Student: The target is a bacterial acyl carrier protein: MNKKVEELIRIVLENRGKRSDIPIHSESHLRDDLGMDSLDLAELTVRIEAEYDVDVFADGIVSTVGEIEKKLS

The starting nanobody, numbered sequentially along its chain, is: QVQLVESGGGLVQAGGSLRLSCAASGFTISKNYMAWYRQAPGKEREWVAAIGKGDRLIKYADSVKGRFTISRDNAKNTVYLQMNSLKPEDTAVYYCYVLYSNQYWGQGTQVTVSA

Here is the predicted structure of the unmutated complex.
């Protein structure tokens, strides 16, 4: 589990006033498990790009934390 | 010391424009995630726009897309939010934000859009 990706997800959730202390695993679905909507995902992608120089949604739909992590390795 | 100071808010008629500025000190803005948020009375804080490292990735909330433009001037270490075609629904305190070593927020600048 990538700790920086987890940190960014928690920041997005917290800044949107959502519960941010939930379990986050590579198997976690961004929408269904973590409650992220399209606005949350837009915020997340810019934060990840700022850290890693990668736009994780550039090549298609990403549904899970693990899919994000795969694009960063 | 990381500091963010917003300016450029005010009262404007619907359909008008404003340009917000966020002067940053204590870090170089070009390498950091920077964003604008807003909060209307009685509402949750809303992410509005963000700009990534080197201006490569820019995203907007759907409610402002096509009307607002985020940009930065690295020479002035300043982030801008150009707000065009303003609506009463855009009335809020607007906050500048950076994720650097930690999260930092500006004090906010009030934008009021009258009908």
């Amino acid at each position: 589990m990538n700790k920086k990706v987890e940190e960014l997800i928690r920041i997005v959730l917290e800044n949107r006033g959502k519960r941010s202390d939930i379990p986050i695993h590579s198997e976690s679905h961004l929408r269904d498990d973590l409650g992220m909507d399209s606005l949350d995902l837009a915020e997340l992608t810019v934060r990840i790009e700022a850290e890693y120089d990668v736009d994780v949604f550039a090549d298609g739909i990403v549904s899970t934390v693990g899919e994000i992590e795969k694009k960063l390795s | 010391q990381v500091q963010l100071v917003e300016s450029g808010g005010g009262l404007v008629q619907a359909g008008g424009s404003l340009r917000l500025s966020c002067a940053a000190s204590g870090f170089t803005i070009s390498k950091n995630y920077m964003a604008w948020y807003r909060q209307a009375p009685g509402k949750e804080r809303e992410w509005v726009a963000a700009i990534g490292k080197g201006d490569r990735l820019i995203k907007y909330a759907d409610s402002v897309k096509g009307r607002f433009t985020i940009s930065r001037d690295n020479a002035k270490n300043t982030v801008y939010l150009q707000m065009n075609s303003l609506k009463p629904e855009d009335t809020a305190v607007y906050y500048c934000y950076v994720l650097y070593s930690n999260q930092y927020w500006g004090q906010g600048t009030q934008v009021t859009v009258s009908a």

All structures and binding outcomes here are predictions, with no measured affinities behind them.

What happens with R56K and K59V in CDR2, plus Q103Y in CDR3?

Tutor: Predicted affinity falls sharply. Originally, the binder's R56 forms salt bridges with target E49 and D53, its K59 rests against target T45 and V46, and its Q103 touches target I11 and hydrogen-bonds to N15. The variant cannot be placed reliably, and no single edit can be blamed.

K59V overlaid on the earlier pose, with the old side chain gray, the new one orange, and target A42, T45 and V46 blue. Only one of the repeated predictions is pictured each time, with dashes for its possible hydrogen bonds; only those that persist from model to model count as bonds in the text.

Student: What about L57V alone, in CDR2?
○ ○ ○ ○
WHAT IS EXPECTED
Copy the full listing word for word.

YOUR SOLUTION
Student: The target is a bacterial acyl carrier protein: MNKKVEELIRIVLENRGKRSDIPIHSESHLRDDLGMDSLDLAELTVRIEAEYDVDVFADGIVSTVGEIEKKLS

The starting nanobody, numbered sequentially along its chain, is: QVQLVESGGGLVQAGGSLRLSCAASGFTISKNYMAWYRQAPGKEREWVAAIGKGDRLIKYADSVKGRFTISRDNAKNTVYLQMNSLKPEDTAVYYCYVLYSNQYWGQGTQVTVSA

Here is the predicted structure of the unmutated complex.
């Protein structure tokens, strides 16, 4: 589990006033498990790009934390 | 010391424009995630726009897309939010934000859009 990706997800959730202390695993679905909507995902992608120089949604739909992590390795 | 100071808010008629500025000190803005948020009375804080490292990735909330433009001037270490075609629904305190070593927020600048 990538700790920086987890940190960014928690920041997005917290800044949107959502519960941010939930379990986050590579198997976690961004929408269904973590409650992220399209606005949350837009915020997340810019934060990840700022850290890693990668736009994780550039090549298609990403549904899970693990899919994000795969694009960063 | 990381500091963010917003300016450029005010009262404007619907359909008008404003340009917000966020002067940053204590870090170089070009390498950091920077964003604008807003909060209307009685509402949750809303992410509005963000700009990534080197201006490569820019995203907007759907409610402002096509009307607002985020940009930065690295020479002035300043982030801008150009707000065009303003609506009463855009009335809020607007906050500048950076994720650097930690999260930092500006004090906010009030934008009021009258009908």
């Amino acid at each position: 589990m990538n700790k920086k990706v987890e940190e960014l997800i928690r920041i997005v959730l917290e800044n949107r006033g959502k519960r941010s202390d939930i379990p986050i695993h590579s198997e976690s679905h961004l929408r269904d498990d973590l409650g992220m909507d399209s606005l949350d995902l837009a915020e997340l992608t810019v934060r990840i790009e700022a850290e890693y120089d990668v736009d994780v949604f550039a090549d298609g739909i990403v549904s899970t934390v693990g899919e994000i992590e795969k694009k960063l390795s | 010391q990381v500091q963010l100071v917003e300016s450029g808010g005010g009262l404007v008629q619907a359909g008008g424009s404003l340009r917000l500025s966020c002067a940053a000190s204590g870090f170089t803005i070009s390498k950091n995630y920077m964003a604008w948020y807003r909060q209307a009375p009685g509402k949750e804080r809303e992410w509005v726009a963000a700009i990534g490292k080197g201006d490569r990735l820019i995203k907007y909330a759907d409610s402002v897309k096509g009307r607002f433009t985020i940009s930065r001037d690295n020479a002035k270490n300043t982030v801008y939010l150009q707000m065009n075609s303003l609506k009463p629904e855009d009335t809020a305190v607007y906050y500048c934000y950076v994720l650097y070593s930690n999260q930092y927020w500006g004090q906010g600048t009030q934008v009021t859009v009258s009908a």

All structures and binding outcomes here are predictions, with no measured affinities behind them.

What happens with R56K and K59V in CDR2, plus Q103Y in CDR3?

Tutor: Predicted affinity falls sharply. Originally, the binder's R56 forms salt bridges with target E49 and D53, its K59 rests against target T45 and V46, and its Q103 touches target I11 and hydrogen-bonds to N15. The variant cannot be placed reliably, and no single edit can be blamed.

K59V overlaid on the earlier pose, with the old side chain gray, the new one orange, and target A42, T45 and V46 blue. Only one of the repeated predictions is pictured each time, with dashes for its possible hydrogen bonds; only those that persist from model to model count as bonds in the text.

Student: What about L57V alone, in CDR2?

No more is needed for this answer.